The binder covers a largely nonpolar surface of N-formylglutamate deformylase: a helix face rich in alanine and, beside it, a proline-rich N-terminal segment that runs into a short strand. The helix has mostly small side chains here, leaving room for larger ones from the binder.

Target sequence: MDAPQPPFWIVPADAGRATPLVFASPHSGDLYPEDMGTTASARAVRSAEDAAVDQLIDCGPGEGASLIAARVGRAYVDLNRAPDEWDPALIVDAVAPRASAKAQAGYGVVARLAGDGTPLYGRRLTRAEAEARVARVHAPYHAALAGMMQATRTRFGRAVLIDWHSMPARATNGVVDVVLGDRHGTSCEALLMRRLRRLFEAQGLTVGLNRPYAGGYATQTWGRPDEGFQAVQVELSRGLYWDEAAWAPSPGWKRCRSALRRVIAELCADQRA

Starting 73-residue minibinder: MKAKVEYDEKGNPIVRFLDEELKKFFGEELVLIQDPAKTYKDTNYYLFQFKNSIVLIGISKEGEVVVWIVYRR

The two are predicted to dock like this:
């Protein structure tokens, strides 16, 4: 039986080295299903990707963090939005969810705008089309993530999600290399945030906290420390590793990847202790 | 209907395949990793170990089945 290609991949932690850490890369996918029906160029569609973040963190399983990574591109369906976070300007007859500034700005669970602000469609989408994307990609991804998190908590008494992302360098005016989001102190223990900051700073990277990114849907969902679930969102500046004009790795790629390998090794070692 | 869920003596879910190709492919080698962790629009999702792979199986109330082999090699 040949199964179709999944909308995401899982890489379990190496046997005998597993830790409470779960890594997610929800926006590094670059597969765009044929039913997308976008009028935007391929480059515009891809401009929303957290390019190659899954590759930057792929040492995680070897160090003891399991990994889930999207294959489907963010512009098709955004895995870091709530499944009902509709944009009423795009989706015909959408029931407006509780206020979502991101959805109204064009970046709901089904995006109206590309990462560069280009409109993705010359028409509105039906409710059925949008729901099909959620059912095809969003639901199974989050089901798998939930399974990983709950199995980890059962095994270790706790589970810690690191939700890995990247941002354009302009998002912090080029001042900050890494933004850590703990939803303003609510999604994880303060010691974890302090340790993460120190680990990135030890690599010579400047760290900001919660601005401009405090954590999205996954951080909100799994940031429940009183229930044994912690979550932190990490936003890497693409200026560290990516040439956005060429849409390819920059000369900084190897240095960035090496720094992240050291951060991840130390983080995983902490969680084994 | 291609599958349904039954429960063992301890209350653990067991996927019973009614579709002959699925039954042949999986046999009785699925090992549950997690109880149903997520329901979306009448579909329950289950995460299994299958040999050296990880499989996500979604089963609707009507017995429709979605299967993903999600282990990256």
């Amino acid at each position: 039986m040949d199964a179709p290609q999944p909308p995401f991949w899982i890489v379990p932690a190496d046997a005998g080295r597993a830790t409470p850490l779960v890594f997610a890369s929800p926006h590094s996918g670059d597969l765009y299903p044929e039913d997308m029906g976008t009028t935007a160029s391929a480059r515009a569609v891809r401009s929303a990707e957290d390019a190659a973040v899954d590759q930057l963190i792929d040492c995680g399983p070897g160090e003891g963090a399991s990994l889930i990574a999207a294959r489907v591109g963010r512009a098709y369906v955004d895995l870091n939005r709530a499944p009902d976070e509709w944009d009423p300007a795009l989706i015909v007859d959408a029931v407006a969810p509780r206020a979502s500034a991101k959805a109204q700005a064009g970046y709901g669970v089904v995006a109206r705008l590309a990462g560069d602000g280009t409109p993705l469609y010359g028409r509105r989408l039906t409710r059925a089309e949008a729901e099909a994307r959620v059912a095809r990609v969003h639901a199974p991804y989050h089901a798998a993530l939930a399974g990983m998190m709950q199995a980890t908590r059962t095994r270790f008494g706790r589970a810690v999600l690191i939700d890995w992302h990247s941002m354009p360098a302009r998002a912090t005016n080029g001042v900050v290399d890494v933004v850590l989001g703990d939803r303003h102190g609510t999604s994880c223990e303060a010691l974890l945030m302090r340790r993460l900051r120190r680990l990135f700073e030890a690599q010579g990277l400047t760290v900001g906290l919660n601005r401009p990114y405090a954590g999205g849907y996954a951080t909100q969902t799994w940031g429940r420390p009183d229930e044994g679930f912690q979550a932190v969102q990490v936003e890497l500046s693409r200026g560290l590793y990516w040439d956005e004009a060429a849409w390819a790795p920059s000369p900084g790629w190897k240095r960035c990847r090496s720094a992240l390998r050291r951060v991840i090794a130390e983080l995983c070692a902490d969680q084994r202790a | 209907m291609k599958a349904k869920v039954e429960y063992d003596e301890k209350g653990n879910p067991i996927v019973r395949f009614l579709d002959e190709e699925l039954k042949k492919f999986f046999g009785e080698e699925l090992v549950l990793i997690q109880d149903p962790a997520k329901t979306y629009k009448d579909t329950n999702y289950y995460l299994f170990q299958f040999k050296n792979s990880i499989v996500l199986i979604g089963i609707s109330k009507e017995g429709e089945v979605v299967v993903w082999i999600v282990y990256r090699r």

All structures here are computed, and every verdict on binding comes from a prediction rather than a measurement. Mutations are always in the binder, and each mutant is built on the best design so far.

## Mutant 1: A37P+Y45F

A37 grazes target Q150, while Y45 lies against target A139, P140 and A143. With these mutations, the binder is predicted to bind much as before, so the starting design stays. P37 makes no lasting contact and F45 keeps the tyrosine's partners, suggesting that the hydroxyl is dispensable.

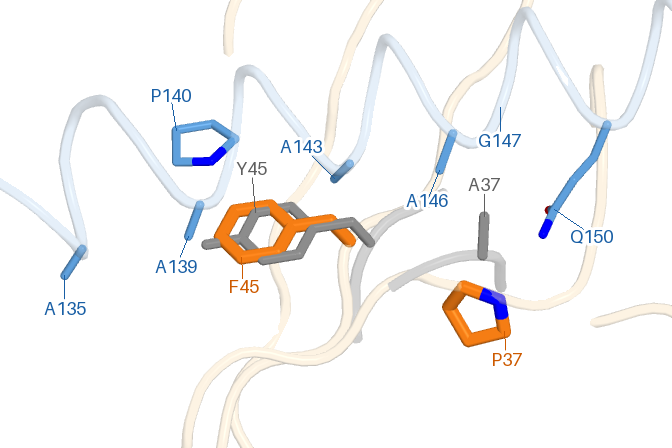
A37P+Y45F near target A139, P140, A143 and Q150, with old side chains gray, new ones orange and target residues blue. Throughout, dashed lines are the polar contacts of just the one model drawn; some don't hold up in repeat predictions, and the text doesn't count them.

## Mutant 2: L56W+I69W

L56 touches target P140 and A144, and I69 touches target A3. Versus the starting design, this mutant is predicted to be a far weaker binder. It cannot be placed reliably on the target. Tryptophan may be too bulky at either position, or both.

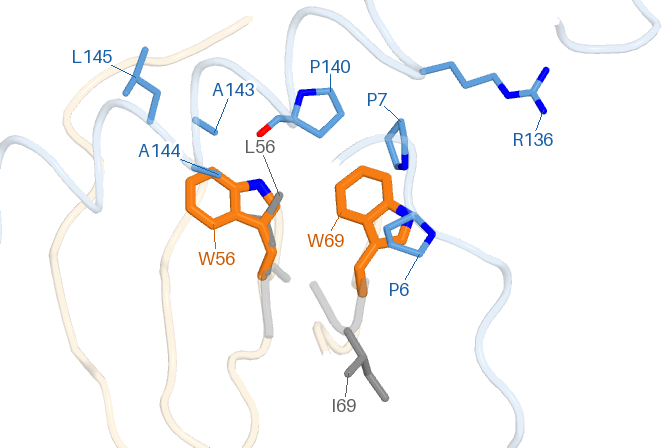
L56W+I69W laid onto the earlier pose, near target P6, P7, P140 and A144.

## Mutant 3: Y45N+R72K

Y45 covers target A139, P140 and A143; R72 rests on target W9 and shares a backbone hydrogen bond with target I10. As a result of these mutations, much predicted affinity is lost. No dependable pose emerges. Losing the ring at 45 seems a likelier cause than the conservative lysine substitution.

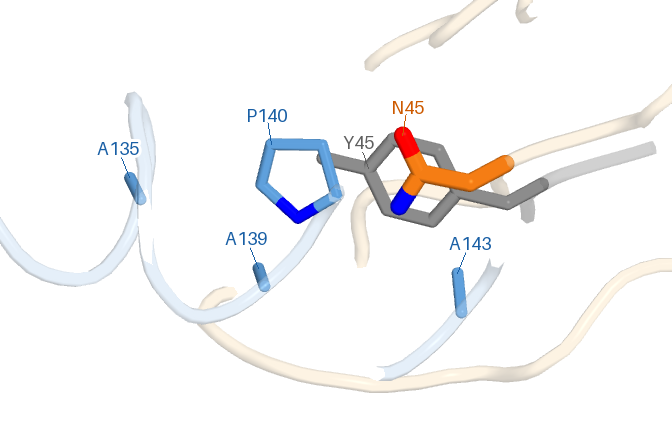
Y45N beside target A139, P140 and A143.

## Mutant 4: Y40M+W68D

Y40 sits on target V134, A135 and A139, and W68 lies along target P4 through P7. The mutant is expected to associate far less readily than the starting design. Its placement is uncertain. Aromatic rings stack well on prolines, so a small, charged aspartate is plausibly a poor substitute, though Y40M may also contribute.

····················

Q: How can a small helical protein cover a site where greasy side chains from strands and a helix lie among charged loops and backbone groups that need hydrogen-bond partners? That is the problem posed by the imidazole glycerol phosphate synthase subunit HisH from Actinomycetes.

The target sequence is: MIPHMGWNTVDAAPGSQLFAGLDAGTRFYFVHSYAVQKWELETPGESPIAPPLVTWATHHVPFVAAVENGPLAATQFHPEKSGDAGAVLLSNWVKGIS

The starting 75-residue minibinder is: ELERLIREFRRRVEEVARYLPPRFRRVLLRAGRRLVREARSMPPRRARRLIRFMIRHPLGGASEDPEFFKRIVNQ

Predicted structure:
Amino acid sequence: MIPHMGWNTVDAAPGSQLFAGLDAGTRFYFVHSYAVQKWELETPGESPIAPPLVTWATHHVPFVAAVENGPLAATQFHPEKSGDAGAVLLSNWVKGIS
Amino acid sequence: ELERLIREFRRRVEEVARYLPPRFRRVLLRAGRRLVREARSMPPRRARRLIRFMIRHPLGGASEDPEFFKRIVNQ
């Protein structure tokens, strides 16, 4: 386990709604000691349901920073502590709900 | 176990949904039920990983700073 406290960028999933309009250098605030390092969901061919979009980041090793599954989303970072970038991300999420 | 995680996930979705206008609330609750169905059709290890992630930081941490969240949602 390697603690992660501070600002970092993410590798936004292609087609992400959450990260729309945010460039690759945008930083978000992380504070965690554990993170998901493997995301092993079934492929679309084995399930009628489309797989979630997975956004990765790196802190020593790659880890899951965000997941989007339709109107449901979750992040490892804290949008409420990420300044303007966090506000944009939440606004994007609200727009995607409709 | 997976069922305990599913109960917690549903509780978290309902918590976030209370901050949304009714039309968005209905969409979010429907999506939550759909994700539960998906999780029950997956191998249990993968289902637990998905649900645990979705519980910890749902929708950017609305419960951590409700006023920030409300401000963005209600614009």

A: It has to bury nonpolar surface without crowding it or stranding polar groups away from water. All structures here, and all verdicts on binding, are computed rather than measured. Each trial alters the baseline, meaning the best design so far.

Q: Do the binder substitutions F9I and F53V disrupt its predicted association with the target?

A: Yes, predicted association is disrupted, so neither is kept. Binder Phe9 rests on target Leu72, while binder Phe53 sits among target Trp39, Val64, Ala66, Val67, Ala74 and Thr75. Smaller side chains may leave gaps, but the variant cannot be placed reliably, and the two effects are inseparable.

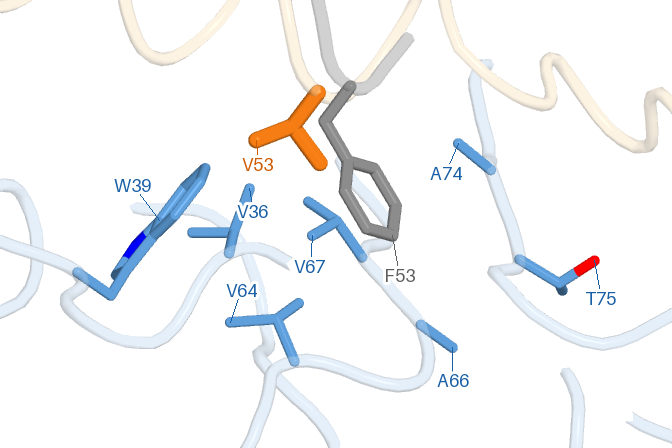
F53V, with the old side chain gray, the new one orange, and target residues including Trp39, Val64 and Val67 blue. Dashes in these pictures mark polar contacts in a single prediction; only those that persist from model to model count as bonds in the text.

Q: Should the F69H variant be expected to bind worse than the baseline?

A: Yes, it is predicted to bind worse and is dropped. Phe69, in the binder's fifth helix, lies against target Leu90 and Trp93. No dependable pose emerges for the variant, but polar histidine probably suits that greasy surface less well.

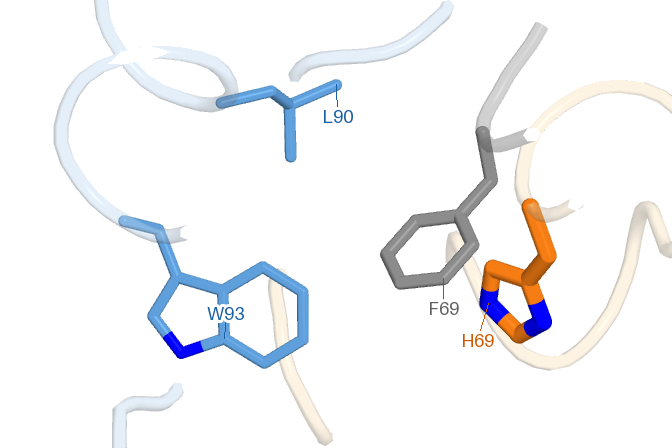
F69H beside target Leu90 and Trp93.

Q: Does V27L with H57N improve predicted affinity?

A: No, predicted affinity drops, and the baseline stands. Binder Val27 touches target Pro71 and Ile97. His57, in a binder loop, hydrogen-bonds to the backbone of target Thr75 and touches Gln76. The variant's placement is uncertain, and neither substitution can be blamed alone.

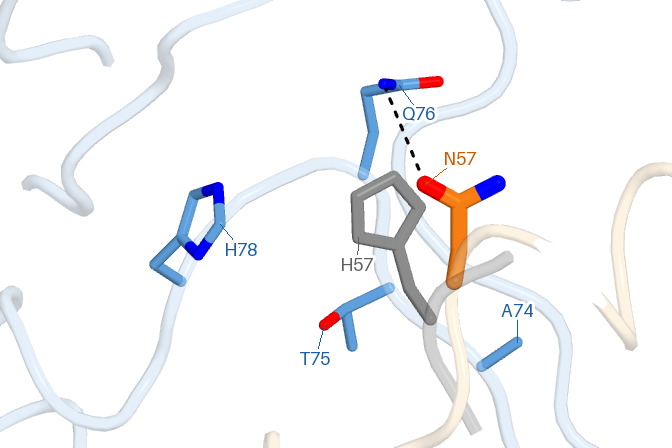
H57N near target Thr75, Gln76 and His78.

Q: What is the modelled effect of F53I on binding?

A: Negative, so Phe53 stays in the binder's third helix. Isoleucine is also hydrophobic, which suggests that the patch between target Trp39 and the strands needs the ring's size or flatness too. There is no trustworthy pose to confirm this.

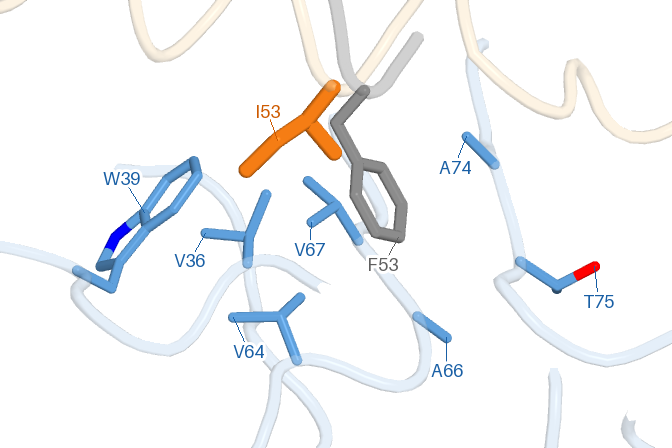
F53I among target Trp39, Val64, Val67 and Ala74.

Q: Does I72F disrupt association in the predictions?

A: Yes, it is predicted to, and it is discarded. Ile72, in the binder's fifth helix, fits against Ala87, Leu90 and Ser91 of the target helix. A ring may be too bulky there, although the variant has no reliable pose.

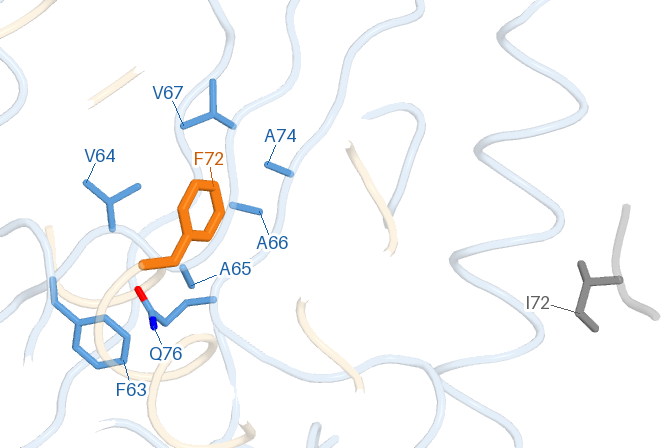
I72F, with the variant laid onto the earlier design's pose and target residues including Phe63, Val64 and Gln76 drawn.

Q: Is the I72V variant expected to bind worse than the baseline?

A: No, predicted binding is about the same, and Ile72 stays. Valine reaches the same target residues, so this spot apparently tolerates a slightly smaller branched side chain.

····················

- Work instruction
Using the data above, print only the lines starting at the one with "All structures here are" and ending at the one with "Y40 sits on", exactly as they stand, minus the pictures.

- Answer to this task
All structures here are computed, and every verdict on binding comes from a prediction rather than a measurement. Mutations are always in the binder, and each mutant is built on the best design so far.

## Mutant 1: A37P+Y45F

A37 grazes target Q150, while Y45 lies against target A139, P140 and A143. With these mutations, the binder is predicted to bind much as before, so the starting design stays. P37 makes no lasting contact and F45 keeps the tyrosine's partners, suggesting that the hydroxyl is dispensable.

A37P+Y45F near target A139, P140, A143 and Q150, with old side chains gray, new ones orange and target residues blue. Throughout, dashed lines are the polar contacts of just the one model drawn; some don't hold up in repeat predictions, and the text doesn't count them.

## Mutant 2: L56W+I69W

L56 touches target P140 and A144, and I69 touches target A3. Versus the starting design, this mutant is predicted to be a far weaker binder. It cannot be placed reliably on the target. Tryptophan may be too bulky at either position, or both.

L56W+I69W laid onto the earlier pose, near target P6, P7, P140 and A144.

## Mutant 3: Y45N+R72K

Y45 covers target A139, P140 and A143; R72 rests on target W9 and shares a backbone hydrogen bond with target I10. As a result of these mutations, much predicted affinity is lost. No dependable pose emerges. Losing the ring at 45 seems a likelier cause than the conservative lysine substitution.

Y45N beside target A139, P140 and A143.

## Mutant 4: Y40M+W68D

Y40 sits on target V134, A135 and A139, and W68 lies along target P4 through P7. The mutant is expected to associate far less readily than the starting design. Its placement is uncertain. Aromatic rings stack well on prolines, so a small, charged aspartate is plausibly a poor substitute, though Y40M may also contribute.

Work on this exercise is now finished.